The study, “Longitudinal echocardiography in pediatric patients with hypermobile Ehlers-Danlos syndrome,” was published in the American Journal of Medical Genetics.
hEDS is the most common type of Ehlers-Danlos syndrome, a group of genetic diseases that affect connective tissue, which provide structure to several tissues and organs. Disease symptoms include joint hypermobility, where joints can move in a wider range of motion than what’s typically normal, and soft and fragile skin.
Some studies suggested hEDS patients may have a higher risk of aortic dilation, resulting in routine screening being recommended with echocardiography, which is an expensive test. Subsequent studies haven’t confirmed an increased risk, however.
“Although progressive aortic root dilation has been demonstrated in other connective tissue disorders, this has yet to be elucidated for hEDS,” the researchers wrote. Aortic root dilation refers to an enlargement of the aortic root, the first section of the aorta.
Assessing risk of aorta damage in hEDS
To clarify the prevalence of aortic dilation in hEDS patients, researchers retrospectively analyzed the medical records of 227 pediatric hEDS patients screened by echocardiogram at the Nationwide Children’s Hospital in Columbus, Ohio between 2010 and 2021. Most were female (62.1%) and white (95.5%), and their average age was 12.9 at the first echocardiogram and 14.6 at the most recent exam. A total of 68 patients had data from more than one echocardiogram.
The researchers looked at the aortic root size z-score, which represents the distance between a size value and the mean aortic root size of healthy people, adjusted for age. A z-score higher than 2 indicates mild aortic root dilation. It’s predicted that 2.3% of the population will have a z-score over 2.
Sixteen of 225 children and adolescents (7.1%) in whom the aortic root size was measured had a z-score above 2 at the first evaluation, suggesting mild aortic root dilation.
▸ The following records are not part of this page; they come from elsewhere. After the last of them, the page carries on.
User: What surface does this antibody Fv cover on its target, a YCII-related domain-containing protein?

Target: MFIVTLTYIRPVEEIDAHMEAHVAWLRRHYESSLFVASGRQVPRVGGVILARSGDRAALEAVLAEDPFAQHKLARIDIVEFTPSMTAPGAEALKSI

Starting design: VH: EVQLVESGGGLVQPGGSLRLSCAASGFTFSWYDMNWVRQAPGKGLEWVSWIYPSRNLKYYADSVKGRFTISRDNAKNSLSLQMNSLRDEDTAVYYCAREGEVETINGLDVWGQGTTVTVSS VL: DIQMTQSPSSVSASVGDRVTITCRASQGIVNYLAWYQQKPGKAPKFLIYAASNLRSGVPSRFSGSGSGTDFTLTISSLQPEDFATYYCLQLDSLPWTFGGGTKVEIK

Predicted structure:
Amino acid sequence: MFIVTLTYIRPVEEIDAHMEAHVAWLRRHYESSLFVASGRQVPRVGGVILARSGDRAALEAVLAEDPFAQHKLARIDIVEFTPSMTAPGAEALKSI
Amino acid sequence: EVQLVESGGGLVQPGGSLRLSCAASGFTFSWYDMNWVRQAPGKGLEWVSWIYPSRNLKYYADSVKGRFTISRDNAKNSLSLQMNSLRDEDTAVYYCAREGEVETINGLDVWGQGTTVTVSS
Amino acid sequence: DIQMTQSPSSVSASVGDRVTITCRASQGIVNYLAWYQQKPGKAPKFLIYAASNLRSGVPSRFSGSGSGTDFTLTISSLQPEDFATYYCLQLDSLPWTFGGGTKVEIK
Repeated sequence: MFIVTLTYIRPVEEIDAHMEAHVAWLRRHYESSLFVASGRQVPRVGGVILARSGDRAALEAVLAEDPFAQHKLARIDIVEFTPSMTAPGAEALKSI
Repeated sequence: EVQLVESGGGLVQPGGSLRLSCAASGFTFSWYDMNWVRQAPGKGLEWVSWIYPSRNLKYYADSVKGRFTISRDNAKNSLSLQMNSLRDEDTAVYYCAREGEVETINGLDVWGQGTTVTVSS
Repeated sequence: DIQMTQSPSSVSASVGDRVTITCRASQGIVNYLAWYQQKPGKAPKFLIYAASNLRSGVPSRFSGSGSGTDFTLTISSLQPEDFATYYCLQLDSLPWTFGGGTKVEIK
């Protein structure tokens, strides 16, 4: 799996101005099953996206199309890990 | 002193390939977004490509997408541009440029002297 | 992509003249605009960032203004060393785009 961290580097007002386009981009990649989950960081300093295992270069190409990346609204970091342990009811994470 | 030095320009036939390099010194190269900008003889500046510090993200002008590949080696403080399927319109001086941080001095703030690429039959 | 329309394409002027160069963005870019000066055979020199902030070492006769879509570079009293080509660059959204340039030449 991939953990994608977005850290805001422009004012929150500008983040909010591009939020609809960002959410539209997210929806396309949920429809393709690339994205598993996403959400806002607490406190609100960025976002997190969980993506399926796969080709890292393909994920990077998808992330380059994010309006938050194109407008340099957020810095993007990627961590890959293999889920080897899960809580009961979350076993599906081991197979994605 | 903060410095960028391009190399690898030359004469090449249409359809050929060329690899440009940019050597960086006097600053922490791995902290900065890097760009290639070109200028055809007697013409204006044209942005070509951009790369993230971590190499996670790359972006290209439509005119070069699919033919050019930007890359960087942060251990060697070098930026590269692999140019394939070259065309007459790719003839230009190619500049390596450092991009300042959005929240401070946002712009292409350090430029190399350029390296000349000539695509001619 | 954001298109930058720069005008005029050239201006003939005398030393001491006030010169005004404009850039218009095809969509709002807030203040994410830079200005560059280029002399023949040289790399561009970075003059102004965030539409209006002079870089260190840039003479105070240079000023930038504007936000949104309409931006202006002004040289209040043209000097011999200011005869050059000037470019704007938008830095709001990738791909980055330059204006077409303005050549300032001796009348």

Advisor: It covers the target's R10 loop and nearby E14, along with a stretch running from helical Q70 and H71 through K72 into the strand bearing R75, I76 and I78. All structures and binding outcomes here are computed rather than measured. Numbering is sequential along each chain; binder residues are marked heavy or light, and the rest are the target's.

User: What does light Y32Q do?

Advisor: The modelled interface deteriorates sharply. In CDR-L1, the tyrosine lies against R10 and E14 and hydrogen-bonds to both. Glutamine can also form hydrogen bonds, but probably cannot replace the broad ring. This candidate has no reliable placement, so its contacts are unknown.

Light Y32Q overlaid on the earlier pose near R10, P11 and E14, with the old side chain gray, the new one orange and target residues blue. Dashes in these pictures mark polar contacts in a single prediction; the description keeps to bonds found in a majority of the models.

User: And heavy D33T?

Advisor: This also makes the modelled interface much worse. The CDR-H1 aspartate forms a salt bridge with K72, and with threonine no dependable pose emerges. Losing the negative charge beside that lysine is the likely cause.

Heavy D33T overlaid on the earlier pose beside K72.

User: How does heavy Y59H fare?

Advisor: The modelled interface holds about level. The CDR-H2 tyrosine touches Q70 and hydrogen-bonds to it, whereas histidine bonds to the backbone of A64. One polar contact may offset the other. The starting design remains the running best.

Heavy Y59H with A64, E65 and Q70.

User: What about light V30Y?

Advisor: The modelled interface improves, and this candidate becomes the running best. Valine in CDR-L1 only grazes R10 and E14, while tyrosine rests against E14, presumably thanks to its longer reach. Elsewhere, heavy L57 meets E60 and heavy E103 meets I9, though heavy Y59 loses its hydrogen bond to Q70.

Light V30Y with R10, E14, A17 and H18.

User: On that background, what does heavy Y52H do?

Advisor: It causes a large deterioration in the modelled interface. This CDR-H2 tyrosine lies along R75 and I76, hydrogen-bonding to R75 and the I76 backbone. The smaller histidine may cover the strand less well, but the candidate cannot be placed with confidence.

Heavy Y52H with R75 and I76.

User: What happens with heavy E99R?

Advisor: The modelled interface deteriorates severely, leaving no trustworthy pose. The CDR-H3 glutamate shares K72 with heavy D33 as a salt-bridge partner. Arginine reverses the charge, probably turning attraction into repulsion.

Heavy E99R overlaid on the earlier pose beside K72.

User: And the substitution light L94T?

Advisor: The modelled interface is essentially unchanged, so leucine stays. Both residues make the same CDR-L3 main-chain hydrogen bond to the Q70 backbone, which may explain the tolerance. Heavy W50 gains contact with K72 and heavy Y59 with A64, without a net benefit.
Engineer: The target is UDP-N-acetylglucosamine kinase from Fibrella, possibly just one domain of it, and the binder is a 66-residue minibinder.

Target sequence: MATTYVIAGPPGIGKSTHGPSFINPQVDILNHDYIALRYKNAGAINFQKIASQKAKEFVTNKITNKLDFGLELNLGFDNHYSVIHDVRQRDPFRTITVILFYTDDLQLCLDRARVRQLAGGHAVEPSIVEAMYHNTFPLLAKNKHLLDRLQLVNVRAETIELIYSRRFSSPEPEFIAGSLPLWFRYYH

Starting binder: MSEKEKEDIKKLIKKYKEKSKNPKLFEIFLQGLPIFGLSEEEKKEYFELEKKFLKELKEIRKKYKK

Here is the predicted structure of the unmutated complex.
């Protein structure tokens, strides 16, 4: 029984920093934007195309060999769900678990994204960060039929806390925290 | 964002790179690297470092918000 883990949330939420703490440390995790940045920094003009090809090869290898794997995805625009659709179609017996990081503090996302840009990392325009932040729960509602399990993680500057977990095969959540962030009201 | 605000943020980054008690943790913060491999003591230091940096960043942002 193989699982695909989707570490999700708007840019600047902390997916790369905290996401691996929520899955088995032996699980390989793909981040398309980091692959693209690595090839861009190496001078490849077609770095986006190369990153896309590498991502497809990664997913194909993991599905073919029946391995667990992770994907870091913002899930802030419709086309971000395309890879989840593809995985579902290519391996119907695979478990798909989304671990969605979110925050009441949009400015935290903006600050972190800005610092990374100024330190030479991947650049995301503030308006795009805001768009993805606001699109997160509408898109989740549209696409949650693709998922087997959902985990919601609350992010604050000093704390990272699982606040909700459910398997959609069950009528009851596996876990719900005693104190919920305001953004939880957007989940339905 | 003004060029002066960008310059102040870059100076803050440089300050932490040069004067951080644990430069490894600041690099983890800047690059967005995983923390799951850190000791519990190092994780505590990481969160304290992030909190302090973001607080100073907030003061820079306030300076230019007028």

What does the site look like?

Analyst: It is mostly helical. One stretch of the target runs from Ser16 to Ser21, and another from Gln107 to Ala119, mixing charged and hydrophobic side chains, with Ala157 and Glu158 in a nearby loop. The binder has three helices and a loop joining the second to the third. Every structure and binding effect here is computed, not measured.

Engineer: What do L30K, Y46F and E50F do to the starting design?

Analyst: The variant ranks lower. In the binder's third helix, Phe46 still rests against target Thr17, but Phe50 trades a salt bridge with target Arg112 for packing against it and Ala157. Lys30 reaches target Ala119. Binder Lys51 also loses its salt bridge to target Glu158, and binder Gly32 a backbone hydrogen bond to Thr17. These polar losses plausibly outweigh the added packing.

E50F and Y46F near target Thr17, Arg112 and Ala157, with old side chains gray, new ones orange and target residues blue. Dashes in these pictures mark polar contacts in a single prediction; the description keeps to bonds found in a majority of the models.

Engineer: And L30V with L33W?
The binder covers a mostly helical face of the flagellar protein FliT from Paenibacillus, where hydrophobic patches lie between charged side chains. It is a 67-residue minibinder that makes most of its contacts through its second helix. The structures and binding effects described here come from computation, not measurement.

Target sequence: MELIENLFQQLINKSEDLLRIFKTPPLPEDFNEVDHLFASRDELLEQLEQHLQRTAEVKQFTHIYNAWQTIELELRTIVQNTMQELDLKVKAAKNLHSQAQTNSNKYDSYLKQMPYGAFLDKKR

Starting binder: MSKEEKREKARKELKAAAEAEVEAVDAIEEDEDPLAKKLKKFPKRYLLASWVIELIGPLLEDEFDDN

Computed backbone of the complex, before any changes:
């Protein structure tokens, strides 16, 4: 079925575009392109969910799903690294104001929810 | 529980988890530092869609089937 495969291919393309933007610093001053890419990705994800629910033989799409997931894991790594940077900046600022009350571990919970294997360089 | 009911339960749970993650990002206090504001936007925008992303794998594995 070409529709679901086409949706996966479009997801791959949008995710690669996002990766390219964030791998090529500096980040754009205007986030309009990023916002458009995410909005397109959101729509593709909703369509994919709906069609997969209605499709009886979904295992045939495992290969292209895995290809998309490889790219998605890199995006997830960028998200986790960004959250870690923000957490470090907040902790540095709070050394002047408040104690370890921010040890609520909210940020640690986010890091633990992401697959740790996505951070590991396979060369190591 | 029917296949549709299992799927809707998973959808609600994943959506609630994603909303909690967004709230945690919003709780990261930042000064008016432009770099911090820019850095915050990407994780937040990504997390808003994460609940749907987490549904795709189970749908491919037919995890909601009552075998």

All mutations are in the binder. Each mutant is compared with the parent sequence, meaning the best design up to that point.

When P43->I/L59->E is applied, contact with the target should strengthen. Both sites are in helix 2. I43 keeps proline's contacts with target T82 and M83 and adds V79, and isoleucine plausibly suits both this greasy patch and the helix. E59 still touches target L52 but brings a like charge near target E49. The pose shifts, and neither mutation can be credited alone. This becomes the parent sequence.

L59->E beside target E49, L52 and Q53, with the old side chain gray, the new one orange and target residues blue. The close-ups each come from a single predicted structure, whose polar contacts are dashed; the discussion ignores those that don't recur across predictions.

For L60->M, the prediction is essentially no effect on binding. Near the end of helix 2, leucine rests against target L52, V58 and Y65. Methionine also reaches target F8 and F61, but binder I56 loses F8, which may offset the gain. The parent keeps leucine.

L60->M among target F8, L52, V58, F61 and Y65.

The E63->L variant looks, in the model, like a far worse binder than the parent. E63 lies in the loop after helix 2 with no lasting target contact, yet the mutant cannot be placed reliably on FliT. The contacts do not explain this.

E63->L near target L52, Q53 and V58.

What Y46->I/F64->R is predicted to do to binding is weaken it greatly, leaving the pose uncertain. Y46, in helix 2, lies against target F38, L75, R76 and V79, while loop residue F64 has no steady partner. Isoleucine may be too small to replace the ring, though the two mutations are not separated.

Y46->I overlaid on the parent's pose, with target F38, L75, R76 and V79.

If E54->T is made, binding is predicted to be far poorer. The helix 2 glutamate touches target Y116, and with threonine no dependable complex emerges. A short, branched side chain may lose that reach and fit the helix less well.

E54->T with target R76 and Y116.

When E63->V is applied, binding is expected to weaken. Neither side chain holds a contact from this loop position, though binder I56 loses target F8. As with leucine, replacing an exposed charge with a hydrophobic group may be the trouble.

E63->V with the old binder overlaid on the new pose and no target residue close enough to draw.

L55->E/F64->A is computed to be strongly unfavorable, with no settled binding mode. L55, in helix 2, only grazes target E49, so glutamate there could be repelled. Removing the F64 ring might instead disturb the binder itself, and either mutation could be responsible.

Repeated exams in 10 of those with signs of aortic dilation showed a significant reduction in aortic root size z-scores, which reached reference levels (below 2) in seven.
At the final exams, nine of the 225 patients (4%) had a dilated aortic root, which isn’t statistically different from the expected 2.3% rate in the general population, the researchers noted.
The findings suggest that as children and adolescents with hEDS grow older, their aortic size tends to normalize.
“There is no evidence that even in the presence of an enlarged aorta that the dilation progresses over time or leads to a higher risk for aortic dissection [formation of a tear in the aorta wall],” the researchers wrote. “Moreover, the aortic dilation observed in this [group of patients] was mild … which supports the notion that any aortic dilation in this population is clinically insignificant.”
Evaluation of family history for the 100 patients with available data identified risk factors for aortic root dilation in one child, who had a history of a heart valve problem in the family. None of the other children with an aortic root z-score higher than 2 “had relatives with known aortic root disease,” the researchers wrote.
The data also don’t support an increased risk for aortic dilation in hEDS patients, leading the researchers to recommend that in the absence of other signs of heart disease, hEDS patients don’t need echocardiographic screening.
“A decrease in unnecessary screening would reduce the burden on clinicians, the healthcare system, and most importantly, would alleviate the anxiety felt in patients … with a chronic health condition,” they wrote.